4.40 CFLBs. A manufacturer of compact fluorescent light bulbs advertises that the distribution of the lifespans of these light bulbs is nearly normal with a mean of 9,000 hours and a standard deviation of 1,000 hours.

- What is the probability that a randomly chosen light bulb lasts more than 10,500 hours?

`(z.10500<-((10500-9000)/1000))`

`## [1] 1.5`

`(prob.10500<-1-pnorm(z.10500))`

`## [1] 0.0668072`

The probability that a randomly chosen light bulb lasts more than 10,500 hours is 6.68%

- Describe the distribution of the mean lifespan of 15 light bulbs.

`(std.error.15bulbs = 1000/sqrt(15))`

`## [1] 258.1989`

The distribution of the mean lifespan of 15 light bulbs is normal with mean = 9000 hours and standard deviation = 258.19 hours.

- What is the probability that the mean lifespan of 15 randomly chosen light bulbs is more than 10,500 hours?

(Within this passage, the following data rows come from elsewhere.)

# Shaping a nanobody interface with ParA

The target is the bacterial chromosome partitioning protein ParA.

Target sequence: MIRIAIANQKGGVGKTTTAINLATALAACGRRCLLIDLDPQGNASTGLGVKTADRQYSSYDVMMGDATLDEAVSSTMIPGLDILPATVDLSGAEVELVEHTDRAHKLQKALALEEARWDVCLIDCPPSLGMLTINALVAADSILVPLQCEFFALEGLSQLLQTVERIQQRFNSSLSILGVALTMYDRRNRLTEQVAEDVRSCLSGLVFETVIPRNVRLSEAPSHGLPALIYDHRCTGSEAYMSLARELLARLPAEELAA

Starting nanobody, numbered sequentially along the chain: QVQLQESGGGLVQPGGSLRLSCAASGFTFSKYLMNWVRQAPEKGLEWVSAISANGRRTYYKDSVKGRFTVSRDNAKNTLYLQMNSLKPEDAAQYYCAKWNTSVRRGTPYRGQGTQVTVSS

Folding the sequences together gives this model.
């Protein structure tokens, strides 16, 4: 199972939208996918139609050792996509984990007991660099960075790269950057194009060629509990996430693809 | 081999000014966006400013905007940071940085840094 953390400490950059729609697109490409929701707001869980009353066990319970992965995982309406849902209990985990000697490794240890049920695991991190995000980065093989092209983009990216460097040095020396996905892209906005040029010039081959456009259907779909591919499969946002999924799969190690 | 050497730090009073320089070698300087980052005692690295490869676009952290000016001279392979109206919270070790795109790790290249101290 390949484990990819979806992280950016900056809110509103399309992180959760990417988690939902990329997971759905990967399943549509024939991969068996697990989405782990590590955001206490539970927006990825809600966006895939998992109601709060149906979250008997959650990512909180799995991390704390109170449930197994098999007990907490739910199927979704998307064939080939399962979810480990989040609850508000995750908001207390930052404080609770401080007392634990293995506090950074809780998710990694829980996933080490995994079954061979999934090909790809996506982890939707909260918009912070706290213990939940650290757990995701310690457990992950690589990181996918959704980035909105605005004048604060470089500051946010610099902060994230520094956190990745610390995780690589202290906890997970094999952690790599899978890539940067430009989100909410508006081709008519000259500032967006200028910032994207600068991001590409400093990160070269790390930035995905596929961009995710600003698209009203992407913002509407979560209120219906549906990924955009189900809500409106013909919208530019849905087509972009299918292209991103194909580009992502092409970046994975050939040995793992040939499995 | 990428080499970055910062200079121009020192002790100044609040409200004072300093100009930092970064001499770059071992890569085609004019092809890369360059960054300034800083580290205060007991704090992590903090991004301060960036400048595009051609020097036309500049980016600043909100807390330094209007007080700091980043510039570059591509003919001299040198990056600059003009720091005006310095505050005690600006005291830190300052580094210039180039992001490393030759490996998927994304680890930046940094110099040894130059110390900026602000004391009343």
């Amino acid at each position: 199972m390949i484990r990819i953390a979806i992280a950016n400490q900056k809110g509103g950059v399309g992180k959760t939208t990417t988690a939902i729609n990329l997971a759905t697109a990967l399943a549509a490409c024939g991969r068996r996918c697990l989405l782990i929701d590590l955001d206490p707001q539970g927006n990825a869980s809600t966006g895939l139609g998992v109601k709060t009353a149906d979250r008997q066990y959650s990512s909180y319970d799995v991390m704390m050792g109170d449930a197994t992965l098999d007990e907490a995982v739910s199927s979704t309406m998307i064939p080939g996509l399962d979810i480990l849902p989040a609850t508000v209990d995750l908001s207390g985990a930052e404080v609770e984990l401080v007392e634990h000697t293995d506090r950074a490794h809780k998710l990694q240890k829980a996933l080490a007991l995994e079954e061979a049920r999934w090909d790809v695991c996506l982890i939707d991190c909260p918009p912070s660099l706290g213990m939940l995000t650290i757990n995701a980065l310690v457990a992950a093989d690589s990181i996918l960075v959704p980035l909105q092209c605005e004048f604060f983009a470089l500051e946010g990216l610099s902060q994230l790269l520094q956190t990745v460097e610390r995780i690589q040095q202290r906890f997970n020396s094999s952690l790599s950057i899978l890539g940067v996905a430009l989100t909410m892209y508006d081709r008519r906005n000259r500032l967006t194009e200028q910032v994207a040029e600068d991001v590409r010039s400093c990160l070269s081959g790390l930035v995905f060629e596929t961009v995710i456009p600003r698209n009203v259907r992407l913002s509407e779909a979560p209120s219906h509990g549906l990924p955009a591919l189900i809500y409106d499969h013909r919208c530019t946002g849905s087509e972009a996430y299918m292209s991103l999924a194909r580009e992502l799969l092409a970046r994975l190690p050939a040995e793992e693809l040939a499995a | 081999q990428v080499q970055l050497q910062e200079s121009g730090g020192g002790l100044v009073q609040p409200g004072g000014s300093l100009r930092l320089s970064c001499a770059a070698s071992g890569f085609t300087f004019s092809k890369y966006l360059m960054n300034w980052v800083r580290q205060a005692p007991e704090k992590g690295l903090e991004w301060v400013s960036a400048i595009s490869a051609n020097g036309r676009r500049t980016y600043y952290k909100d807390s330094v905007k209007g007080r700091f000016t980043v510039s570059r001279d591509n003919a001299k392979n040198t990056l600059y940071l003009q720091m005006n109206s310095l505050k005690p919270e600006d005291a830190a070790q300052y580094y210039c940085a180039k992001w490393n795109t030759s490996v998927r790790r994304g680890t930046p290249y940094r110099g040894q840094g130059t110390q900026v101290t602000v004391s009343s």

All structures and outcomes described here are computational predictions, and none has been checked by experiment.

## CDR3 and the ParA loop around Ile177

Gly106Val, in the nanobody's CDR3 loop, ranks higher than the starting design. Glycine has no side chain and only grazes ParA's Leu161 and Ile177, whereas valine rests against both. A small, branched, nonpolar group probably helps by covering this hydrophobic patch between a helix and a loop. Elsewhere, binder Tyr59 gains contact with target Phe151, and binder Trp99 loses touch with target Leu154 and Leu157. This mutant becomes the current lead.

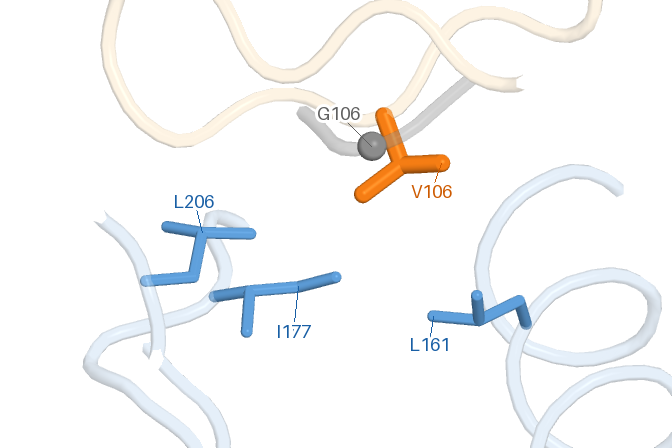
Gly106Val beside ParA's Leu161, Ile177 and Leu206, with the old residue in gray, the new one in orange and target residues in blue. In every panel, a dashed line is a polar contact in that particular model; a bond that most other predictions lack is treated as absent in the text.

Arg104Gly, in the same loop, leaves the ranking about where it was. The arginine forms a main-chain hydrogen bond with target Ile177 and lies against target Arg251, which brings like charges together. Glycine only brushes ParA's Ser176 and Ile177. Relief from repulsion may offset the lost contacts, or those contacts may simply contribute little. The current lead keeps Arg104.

`(z.15bulbs<-(10500-9000)/std.error.15bulbs)`

`## [1] 5.809475`

`(prob.15bulbs<-1-pnorm(z.15bulbs))`

`## [1] 3.133452e-09`

The probability that the mean lifespan of 15 randomly chosen light bulbs is more than 10,500 hours is almost 0.

- Sketch the two distributions (population and sampling) on the same scale.

`library(ggplot2)`

`## Warning: package 'ggplot2' was built under R version 3.5.3`

```
##
## Attaching package: 'ggplot2'
```

```
## The following object is masked from 'package:openintro':
##
## diamonds
```

```
#df.bulb.lifespan<-data.frame(popl<-rnorm(100,9000,1000), samp<-rnorm(100,9000,258.19))
curve(dnorm(x,9000,1000), xlim=c(5000, 13000), main="Population Bulb Lifespan", col="blue")
```

`curve(dnorm(x,9000,258.19), xlim=c(5000, 13000), main="Sample Bulb Lifespan", col="red")`

- Could you estimate the probabilities from parts (a) and (c) if the lifespans of light bulbs had a skewed distribution? If the bulb lifespan had been skewed, then a sample size of 15 would not be sufficient.

4.48 Same observation, different sample size. Suppose you conduct a hypothesis test based on a sample where the sample size is n = 50, and arrive at a p-value of 0.08. You then refer back to your notes and discover that you made a careless mistake, the sample size should have been n = 500. Will your p-value increase, decrease, or stay the same? Explain. When the sample size increases, the standard error and the margin of error decreases. This has the effect of narrowing the confidence interval. The z-value associated with the sample estimate would increase. As a result, the p-value would decrease.